Rome | Pastificio San Lorenzo
The Pastificio San Lorenzo is definitely one of my favourite Roman eateries.
San Lorenzo developed as an industrial area at the turn of the last century with three important factories: a glassworks, a chocolate factory (today the Said 1923 restaurant and chocolate bar) and the Cerere pasta factory. The neighbourhood was mostly inhabited by blue-collar families working in the factories, and for decades was considered on the wrong side of the tracks (with most of the monuments and churches in your guide book on the other side of the Stazione Termini – Rome Central).
Several Faculties from Rome’s La Sapienza University turned the area into pretty lively hub for students during the ’80s and ’90s, with cheap bars and pizza-al-taglio dives mushrooming.
Over the past couple of years most of the old warehouses have been transformed into lofts, and working-class families have inevitably moved out to make way for artists and actors.
The Pastificio San Lorenzo opened on the ground floor of what used to be the Cerere pasta factory.

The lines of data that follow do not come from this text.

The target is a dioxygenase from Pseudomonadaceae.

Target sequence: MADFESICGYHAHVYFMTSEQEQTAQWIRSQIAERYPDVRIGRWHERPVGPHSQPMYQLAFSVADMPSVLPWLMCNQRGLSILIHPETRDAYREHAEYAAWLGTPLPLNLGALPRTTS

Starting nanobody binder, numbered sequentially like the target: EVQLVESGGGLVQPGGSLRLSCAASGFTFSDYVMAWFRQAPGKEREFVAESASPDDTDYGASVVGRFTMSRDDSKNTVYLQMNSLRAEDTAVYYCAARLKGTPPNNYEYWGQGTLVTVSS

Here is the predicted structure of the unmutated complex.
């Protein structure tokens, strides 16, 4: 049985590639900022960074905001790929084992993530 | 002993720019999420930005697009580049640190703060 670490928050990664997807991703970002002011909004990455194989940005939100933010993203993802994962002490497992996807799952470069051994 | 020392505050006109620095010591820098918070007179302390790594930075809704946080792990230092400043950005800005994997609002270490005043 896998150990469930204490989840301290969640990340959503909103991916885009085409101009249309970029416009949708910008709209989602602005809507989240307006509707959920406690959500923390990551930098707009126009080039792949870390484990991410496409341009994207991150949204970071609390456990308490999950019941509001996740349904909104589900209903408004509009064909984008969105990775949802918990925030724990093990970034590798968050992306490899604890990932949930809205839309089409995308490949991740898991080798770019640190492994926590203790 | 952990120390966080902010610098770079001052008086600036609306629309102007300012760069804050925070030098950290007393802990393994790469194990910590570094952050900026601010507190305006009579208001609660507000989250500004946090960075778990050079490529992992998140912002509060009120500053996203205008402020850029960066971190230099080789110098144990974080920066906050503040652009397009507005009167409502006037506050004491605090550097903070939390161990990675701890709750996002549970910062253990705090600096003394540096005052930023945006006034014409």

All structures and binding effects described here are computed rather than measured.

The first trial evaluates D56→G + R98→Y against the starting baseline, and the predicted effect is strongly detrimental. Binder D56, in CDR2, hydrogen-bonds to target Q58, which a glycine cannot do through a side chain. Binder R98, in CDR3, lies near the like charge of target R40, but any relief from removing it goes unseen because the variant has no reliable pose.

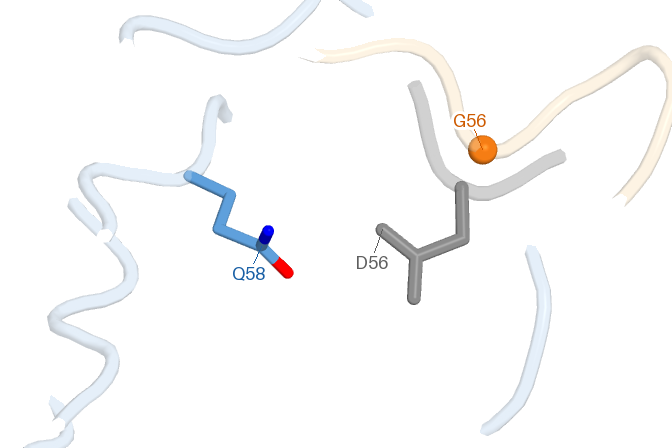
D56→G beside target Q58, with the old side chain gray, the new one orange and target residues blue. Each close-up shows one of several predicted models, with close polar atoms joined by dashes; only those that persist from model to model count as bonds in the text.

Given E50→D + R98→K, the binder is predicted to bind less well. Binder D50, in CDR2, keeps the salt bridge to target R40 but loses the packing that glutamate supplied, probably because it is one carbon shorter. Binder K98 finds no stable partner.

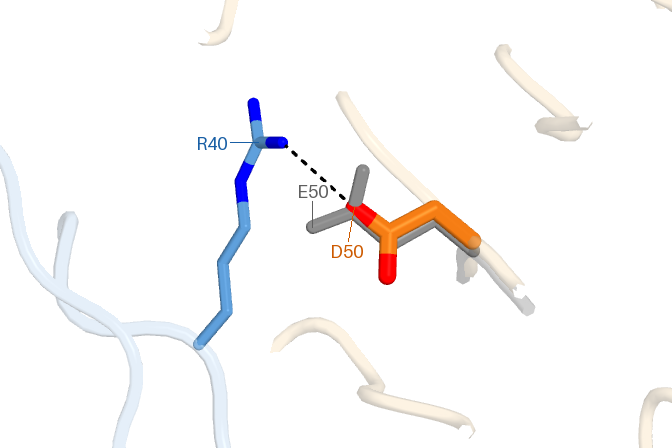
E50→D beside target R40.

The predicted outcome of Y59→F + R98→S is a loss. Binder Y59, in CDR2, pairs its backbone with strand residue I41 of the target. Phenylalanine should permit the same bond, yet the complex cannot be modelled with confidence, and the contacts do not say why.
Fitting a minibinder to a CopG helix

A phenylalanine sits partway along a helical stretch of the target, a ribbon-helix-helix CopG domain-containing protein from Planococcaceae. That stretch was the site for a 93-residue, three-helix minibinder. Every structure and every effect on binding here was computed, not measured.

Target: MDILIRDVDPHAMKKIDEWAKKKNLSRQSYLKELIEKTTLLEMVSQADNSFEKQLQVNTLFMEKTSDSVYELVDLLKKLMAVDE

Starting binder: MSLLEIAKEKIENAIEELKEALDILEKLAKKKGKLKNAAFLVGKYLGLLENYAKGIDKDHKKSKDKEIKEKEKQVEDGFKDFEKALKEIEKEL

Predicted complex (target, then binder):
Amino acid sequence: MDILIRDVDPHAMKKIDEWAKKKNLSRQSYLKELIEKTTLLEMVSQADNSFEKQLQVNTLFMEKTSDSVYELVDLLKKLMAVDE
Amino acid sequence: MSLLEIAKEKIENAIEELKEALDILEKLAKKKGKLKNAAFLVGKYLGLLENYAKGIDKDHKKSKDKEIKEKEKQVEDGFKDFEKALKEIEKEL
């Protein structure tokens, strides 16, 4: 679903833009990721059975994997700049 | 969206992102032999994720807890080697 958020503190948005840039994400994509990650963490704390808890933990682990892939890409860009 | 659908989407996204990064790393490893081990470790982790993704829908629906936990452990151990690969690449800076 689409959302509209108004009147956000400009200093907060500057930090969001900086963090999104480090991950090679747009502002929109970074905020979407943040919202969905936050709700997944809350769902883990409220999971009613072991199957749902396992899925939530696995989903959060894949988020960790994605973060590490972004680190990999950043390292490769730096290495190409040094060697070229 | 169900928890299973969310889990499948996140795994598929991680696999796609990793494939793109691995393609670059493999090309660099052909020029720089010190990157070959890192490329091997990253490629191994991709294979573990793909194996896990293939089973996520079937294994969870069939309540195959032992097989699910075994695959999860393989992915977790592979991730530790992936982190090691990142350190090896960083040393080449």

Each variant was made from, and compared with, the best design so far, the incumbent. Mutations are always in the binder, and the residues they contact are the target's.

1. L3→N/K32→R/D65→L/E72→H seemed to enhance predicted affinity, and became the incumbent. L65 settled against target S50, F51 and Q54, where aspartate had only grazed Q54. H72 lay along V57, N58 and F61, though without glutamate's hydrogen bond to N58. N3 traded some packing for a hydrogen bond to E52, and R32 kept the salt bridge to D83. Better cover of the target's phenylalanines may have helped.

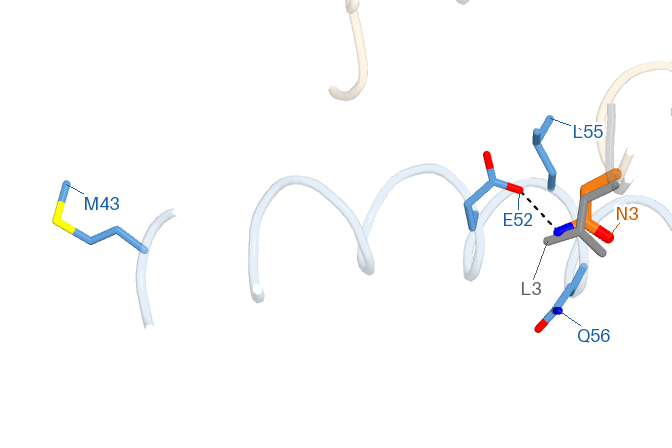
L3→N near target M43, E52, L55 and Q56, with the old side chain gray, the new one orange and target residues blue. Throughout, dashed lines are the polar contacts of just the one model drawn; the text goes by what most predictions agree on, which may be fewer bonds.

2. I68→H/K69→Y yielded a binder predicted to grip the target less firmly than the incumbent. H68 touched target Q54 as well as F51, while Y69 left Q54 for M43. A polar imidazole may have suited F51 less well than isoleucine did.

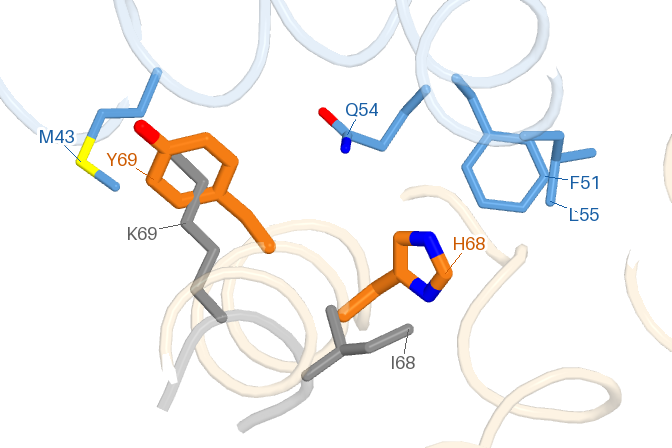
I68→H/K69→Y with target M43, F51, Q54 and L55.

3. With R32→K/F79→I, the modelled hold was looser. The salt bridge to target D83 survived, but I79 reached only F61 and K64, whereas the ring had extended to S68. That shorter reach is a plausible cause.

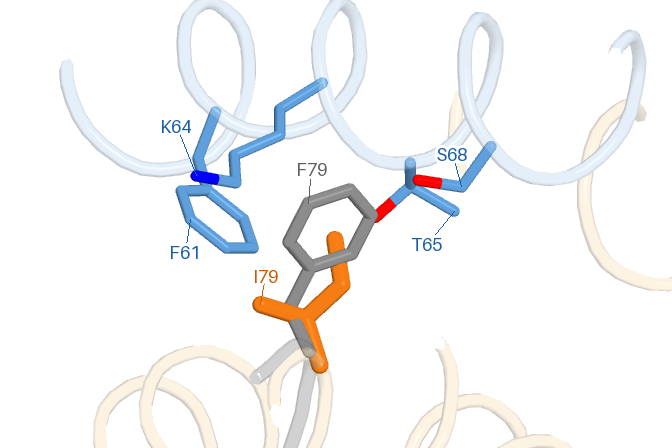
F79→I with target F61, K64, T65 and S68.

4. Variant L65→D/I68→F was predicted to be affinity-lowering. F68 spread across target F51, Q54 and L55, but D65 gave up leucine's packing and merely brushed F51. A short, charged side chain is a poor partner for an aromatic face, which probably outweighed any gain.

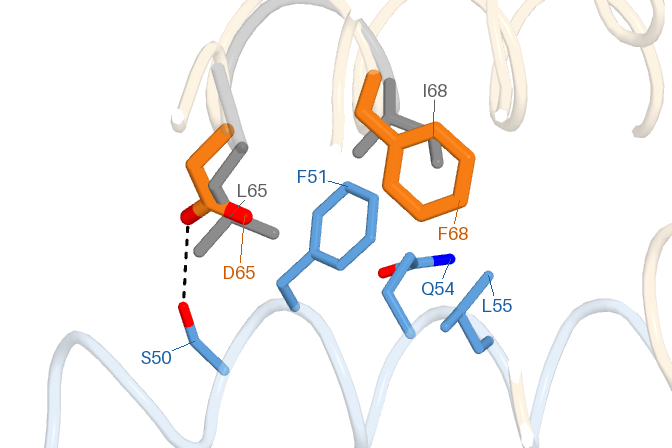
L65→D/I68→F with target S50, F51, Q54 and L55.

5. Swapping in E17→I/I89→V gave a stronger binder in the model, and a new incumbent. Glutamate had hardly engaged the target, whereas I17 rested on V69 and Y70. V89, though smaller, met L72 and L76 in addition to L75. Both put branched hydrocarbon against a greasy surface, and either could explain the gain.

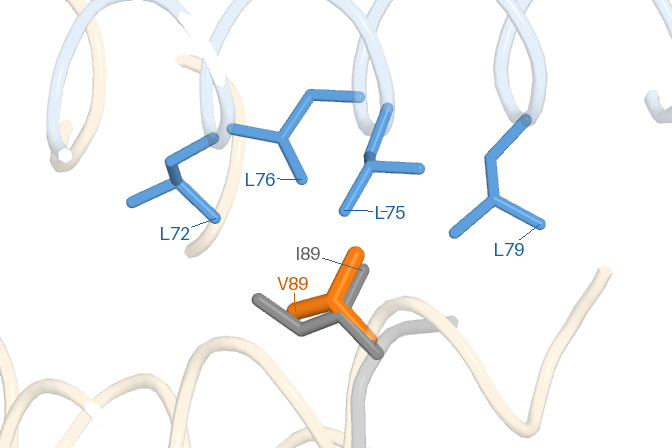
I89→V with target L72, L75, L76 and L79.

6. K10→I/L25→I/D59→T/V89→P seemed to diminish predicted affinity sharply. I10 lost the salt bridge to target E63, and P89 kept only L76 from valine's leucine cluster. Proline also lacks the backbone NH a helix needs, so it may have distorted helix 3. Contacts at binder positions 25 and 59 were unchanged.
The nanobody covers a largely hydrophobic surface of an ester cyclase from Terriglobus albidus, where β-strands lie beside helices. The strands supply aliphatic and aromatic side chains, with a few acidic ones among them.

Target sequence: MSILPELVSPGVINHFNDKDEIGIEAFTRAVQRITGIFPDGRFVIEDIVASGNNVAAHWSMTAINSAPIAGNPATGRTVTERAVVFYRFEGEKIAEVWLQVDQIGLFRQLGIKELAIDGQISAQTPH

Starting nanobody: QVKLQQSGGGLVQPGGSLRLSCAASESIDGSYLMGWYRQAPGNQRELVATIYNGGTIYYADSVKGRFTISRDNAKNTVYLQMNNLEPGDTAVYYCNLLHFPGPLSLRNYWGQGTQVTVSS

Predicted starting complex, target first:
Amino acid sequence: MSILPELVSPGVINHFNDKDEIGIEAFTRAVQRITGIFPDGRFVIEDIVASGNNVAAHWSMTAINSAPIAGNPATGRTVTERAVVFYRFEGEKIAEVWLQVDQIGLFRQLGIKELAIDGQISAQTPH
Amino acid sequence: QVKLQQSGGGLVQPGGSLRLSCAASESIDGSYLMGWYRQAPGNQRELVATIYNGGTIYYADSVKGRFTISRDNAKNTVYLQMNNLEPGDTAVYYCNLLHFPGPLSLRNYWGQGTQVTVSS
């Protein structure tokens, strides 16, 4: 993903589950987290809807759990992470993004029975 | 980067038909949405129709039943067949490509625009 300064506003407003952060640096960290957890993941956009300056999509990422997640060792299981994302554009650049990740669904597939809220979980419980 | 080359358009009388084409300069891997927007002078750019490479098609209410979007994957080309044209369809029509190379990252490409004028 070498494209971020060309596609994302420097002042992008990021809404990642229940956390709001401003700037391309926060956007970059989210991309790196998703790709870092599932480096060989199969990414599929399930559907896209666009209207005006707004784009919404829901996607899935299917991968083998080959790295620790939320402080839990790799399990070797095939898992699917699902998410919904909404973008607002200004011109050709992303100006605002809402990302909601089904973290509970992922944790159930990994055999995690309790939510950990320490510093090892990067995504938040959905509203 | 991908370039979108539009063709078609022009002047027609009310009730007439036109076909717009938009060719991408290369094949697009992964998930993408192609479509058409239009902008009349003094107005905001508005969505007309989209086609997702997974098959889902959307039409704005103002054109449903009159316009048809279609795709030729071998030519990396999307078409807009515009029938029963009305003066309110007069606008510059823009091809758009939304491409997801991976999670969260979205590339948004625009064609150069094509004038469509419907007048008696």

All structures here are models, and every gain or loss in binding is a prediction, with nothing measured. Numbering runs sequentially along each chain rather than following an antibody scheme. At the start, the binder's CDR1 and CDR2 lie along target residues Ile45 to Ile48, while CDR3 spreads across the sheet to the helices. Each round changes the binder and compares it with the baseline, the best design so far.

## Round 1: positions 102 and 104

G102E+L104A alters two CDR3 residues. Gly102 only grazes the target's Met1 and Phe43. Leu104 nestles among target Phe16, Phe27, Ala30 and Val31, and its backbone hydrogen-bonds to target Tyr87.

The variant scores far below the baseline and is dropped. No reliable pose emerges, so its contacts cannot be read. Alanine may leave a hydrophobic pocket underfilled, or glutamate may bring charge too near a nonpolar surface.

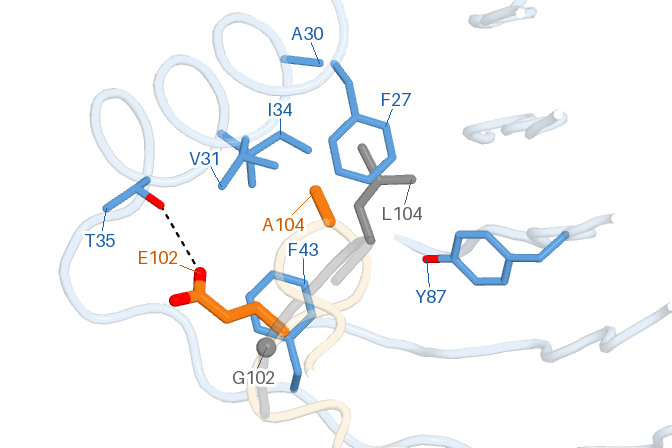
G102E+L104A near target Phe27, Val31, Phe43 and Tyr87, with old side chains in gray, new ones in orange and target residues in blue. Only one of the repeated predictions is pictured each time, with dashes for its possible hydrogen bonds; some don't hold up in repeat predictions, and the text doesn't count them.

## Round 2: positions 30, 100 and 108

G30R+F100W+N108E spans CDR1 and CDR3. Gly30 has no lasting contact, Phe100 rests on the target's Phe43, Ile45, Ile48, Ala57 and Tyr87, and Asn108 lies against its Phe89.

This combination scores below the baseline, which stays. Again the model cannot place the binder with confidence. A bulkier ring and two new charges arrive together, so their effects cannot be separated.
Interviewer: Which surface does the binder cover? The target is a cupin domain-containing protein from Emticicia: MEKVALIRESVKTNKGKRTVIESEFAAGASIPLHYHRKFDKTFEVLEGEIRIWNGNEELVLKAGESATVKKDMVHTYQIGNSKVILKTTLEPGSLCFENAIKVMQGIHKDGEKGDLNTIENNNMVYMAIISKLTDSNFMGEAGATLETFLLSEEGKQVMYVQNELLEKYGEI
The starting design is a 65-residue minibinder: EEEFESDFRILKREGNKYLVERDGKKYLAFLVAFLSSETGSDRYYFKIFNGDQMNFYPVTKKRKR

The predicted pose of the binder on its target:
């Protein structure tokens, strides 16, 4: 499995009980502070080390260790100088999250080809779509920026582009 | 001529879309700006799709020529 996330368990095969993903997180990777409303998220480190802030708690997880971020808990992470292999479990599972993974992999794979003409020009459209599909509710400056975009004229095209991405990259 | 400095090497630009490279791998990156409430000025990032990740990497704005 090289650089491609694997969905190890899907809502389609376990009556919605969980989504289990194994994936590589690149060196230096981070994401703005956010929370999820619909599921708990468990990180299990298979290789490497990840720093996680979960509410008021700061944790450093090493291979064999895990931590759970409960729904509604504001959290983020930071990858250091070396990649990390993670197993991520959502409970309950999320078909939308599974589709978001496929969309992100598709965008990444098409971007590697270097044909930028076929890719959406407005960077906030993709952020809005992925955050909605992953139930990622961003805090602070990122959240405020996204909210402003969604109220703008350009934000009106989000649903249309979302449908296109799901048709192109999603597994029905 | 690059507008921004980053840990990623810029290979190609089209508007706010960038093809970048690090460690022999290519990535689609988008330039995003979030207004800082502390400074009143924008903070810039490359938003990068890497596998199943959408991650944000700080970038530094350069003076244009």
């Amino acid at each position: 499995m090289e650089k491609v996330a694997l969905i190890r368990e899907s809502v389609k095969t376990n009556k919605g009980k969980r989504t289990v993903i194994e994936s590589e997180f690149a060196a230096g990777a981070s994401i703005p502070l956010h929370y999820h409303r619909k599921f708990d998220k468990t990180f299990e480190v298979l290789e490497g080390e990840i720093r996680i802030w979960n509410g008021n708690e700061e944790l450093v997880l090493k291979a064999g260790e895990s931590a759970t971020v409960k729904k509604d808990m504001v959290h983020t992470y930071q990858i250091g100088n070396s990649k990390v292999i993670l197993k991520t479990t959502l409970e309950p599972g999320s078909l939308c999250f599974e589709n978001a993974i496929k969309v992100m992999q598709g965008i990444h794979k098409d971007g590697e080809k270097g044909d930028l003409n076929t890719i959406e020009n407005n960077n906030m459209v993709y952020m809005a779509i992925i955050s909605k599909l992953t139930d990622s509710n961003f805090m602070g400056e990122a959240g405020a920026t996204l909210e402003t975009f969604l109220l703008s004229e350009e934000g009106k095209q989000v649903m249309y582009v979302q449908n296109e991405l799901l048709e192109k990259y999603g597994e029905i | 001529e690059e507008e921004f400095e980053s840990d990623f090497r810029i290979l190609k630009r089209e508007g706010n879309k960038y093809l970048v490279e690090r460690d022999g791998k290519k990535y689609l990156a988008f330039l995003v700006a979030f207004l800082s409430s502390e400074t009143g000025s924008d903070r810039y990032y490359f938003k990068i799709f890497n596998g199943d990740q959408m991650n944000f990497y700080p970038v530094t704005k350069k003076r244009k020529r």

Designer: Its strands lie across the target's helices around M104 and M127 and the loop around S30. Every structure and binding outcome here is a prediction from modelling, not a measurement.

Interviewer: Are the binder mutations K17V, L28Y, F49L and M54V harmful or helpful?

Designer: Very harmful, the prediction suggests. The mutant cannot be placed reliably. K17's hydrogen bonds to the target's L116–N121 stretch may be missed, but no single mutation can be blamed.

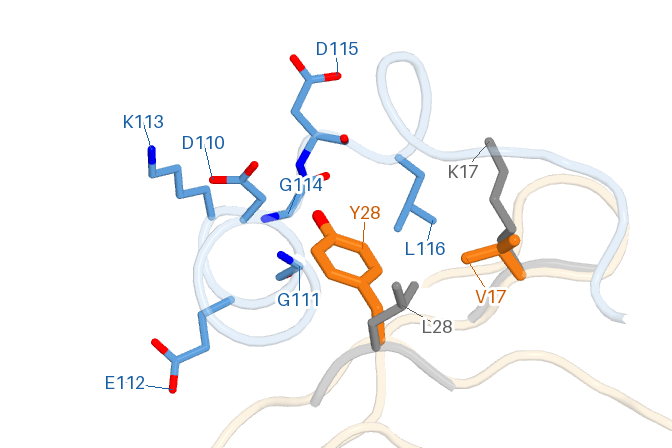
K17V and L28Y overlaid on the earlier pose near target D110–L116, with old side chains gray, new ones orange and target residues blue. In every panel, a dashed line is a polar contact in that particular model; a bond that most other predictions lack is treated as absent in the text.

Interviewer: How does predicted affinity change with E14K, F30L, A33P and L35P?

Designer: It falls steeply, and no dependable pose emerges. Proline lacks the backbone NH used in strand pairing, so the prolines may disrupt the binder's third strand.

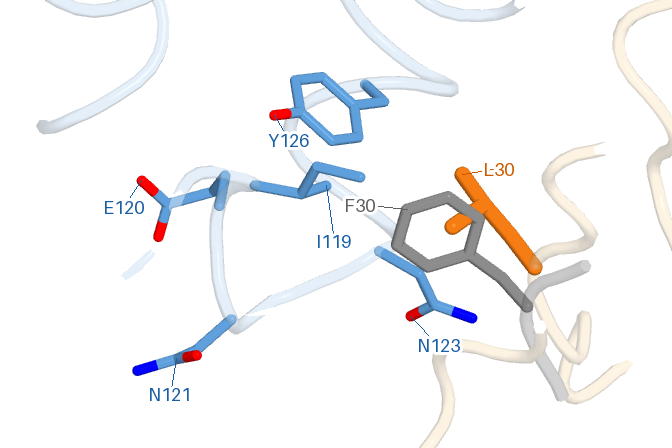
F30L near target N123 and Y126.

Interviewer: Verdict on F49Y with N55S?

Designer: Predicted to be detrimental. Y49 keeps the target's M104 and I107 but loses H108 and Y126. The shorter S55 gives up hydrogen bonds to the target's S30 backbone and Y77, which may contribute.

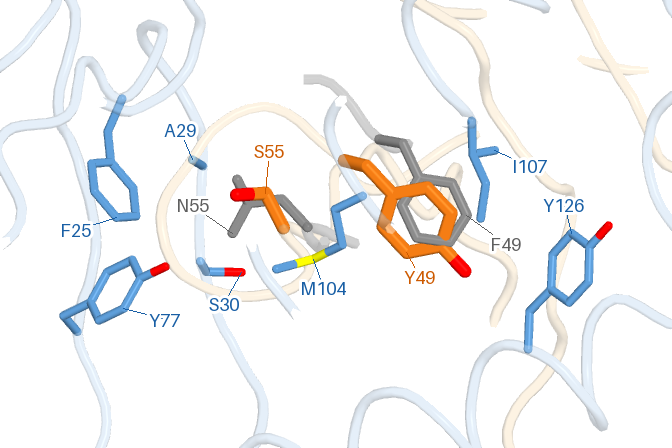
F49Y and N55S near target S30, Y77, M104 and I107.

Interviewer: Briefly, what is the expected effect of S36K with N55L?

Interiors are simple with marble bistrot tables, black and white retrò tiling and mirrors. The food is excellent, with one of the best amatricanas in the capital; the lighting perfect and the service good. A meal at the Pastificio will set you back €30-€40 per head plus wine.
After dinner, be sure to enter the building from the entrance around the corner to see the Cerere Foundation for Contemporary Art. Exhibition space includes a 350-square-metre courtyard as well as a covered area in the former warehouse. Upstairs are apartments for resident artists who also supervise internships with the Foundation, like 6artista (a play on words meaning ‘you are an artist’).